IEO Centre Lazer, FOCAS

Impact Resources

Welcome to the Research Impact Resources for Technological University Dublin. This page supports our academic community to understand, achieve, and evidence the impact of their research. You will find practical tools and guidance spanning the full pathway from early planning and stakeholder engagement through to evaluation and communication of outcomes. Our aim is to help you maximise the academic, societal, environmental, cultural, and economic value of TU Dublin research.

TU Dublin Research Impact Framework

Unlock the full potential of your projects with our Research Impact Framework. Use it to plan for impact in grant applications, track progress during delivery, and communicate results at key moments. Access the PDF by clicking here, or watch the short video introduction below. An audio narration of the framework is also available here.


Citation

Technological University Dublin. (2025). Technological University Dublin Research Impact Framework (Version 1.0.2). https://doi.org/10.5281/zenodo.14235274

 

Quick Guides, Templates, & Policy Tools

QUICK GUIDE Research Impact Planning TEMPLATE Planning for Impact
QUICK GUIDE Parliamentary Legislative Cycle TEMPLATE Research Impact Case Study
UNSDG Targets & Indicators for Impact Planning Government Departments Statements of Strategy for Impact Planning (updated monthly)

10 steps in a circle to making an impact

Figure 1. 10 Steps to Achieving Research Impact. Download the infographic (PNG).

 

1. RESEARCH IDEA AND CONTEXT

Identify a clear research question or problem aligned with societal, economic, or environmental needs. Set the research within broader contexts like global challenges (e.g., UNSDGs), existing literature, and societal gaps.

2. STAKEHOLDER IDENTIFICATION AND ENGAGEMENT

Identify key stakeholders (e.g., policymakers, industry, community, funders) who will benefit from or be impacted by the research. Involve stakeholders early in the research process to ensure that their needs and priorities are reflected in the research objectives. The project idea may even begin with the stakeholder. Review our Research Engagement Framework and associated resources, or consider joining the TU Dublin Engaged Research Network who can support you in your endeavors.

3. SETTING IMPACT OBJECTIVES

Establish specific, measurable, and achievable impact goals that align with both the research focus and societal needs. Use methodologies like the SMART framework (Specific, Measurable, Achievable, Relevant, Time-bound) to ensure clarity and focus.

4. PATHWAYS TO IMPACT

Develop a clear strategy that maps out how the research outputs will lead to the desired impact. This may include pathways like knowledge dissemination, policy advocacy, public engagement, or partnerships with industry.

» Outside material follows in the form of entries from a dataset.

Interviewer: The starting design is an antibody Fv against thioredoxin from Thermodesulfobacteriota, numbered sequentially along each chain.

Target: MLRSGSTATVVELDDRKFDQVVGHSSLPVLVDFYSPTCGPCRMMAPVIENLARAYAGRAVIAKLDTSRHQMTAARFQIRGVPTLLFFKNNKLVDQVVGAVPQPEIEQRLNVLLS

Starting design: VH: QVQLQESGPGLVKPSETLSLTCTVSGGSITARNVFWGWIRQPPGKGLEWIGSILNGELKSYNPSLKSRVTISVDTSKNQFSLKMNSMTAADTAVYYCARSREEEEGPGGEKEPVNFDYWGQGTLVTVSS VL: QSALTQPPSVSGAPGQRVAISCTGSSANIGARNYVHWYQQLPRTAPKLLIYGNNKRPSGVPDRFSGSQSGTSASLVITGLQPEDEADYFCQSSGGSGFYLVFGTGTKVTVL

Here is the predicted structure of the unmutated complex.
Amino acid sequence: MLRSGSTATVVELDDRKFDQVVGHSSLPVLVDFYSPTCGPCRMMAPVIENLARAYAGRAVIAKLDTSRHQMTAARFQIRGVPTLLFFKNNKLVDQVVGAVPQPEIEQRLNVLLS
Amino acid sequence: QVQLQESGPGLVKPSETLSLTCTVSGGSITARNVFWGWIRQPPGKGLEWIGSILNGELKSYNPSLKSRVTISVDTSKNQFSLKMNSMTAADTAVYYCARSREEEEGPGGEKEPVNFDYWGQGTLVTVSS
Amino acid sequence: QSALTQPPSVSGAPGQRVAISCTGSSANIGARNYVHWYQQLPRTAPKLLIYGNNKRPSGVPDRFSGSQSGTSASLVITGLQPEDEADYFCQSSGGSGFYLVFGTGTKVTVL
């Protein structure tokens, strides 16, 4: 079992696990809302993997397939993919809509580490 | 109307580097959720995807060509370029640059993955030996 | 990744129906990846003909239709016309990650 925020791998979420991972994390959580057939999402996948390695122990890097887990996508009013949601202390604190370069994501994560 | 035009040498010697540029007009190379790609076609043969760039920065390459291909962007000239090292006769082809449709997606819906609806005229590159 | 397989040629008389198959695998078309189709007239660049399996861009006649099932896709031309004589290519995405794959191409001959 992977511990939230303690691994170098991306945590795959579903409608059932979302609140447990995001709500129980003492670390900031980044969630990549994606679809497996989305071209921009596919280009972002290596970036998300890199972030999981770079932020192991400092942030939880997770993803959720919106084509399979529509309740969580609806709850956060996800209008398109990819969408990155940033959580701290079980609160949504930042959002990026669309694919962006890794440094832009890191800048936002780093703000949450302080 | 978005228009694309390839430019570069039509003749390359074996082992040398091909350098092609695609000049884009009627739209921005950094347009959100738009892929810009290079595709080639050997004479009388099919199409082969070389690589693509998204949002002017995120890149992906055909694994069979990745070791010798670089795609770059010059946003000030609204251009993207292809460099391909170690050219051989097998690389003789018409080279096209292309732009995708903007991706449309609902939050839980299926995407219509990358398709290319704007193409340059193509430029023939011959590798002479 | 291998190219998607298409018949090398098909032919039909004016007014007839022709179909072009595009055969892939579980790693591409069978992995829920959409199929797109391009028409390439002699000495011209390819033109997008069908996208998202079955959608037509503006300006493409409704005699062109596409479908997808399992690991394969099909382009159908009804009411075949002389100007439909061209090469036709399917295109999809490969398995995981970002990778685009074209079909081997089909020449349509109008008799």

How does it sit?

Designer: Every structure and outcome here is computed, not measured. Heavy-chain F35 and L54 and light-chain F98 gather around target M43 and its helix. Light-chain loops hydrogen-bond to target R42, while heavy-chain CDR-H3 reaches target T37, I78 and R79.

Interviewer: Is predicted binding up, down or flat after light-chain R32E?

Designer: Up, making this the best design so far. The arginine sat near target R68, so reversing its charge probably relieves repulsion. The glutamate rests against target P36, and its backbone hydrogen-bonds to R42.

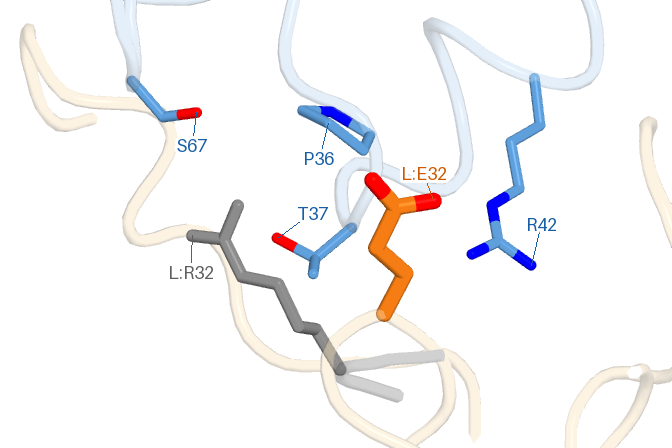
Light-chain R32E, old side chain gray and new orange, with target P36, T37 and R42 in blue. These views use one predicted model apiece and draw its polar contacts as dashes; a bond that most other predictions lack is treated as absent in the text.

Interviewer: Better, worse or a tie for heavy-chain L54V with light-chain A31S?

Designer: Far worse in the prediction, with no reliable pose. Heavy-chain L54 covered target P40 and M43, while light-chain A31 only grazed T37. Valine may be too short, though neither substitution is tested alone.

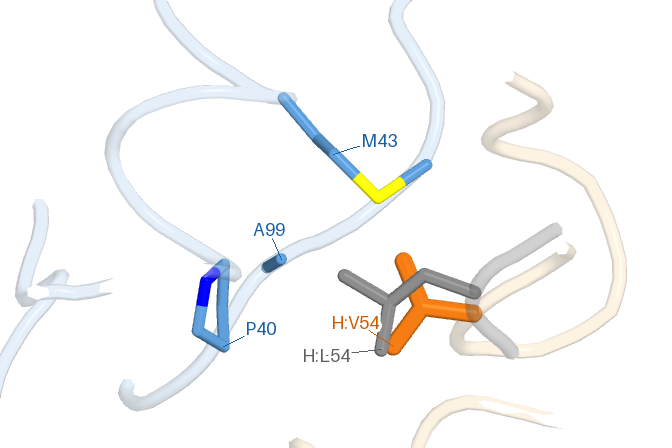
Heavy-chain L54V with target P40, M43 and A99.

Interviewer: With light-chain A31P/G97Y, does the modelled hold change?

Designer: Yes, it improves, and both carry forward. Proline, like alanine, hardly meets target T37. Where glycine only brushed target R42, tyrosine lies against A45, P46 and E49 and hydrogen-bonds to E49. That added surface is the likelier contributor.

5. RESEARCH DESIGN AND ACTIVITIES

Conduct the core research activities (e.g., experiments, data collection, analysis) needed to generate new knowledge and outputs.

6. RESEARCH OUTPUTS

Deliver tangible results from the research and share these outputs with relevant audiences through appropriate channels (e.g., academic journals, conferences, public talks etc…).

7. KNOWLEDGE TRANSLATION AND COMMUNICATION

Translate research outputs into formats that are accessible and useful to non-academic stakeholders. Use multiple communication channels, including policy briefs, media releases, webinars, and social media, to reach a broad audience.

8. INTERMEDIATE OUTCOMES

Achieve early measurable results from the research, such as changes in behaviour, policy updates, or technological innovation. These outcomes often depend on how well the research is received and used by stakeholders.

9. EVALUATION AND MONITORING OF IMPACT

Systematically track and evaluate the progress toward the set impact objectives, using both qualitative and quantitative metrics. Regularly monitor the influence of the research and report these to stakeholders.

10. LONG-TERM IMPACT

The ultimate, sustained change resulting from the research. This impact should feed back into new research questions, forming a cyclical process of continuous improvement and innovation.

Understanding research impact

Public funders increasingly require clear evidence of value for money for taxpayers. Universities are therefore asked to demonstrate the benefits of funded research for people, policy, the economy, culture, and the environment.

TU Dublin defines research impact as:

…the contribution that research makes to society, the environment, the economy, industry, culture, public policy and services, health and quality of life, and collaborations to achieve these.

Research Impact Scale Examples Small
Figure 2. Examples of hypothetical research impact across the five TU Dublin faculties, grouped by scale. Download the infographic (PNG)..
  • Small scale – Local and specific improvements, for example new lab techniques, internal software, or enhancements to teaching practice.
  • Medium scale – Regional or sectoral benefits, for example community health programmes, digital infrastructure pilots, or regional skills initiatives.
  • Large scale – National or international effects, for example contributions to global health guidance, policy reform, or standards adopted across multiple countries.

Taken together, these levels show how impact can progress from local change to wider adoption when activities are planned, evidenced, and communicated.

 

Impact planning for grants

Impact is easier to achieve and evidence when it is planned early, monitored during delivery, and communicated at the right moments. Every project should set out an Impact Pathway Plan. A practical way to do this is to use the W. K. Kellogg Foundation’s basic logic model.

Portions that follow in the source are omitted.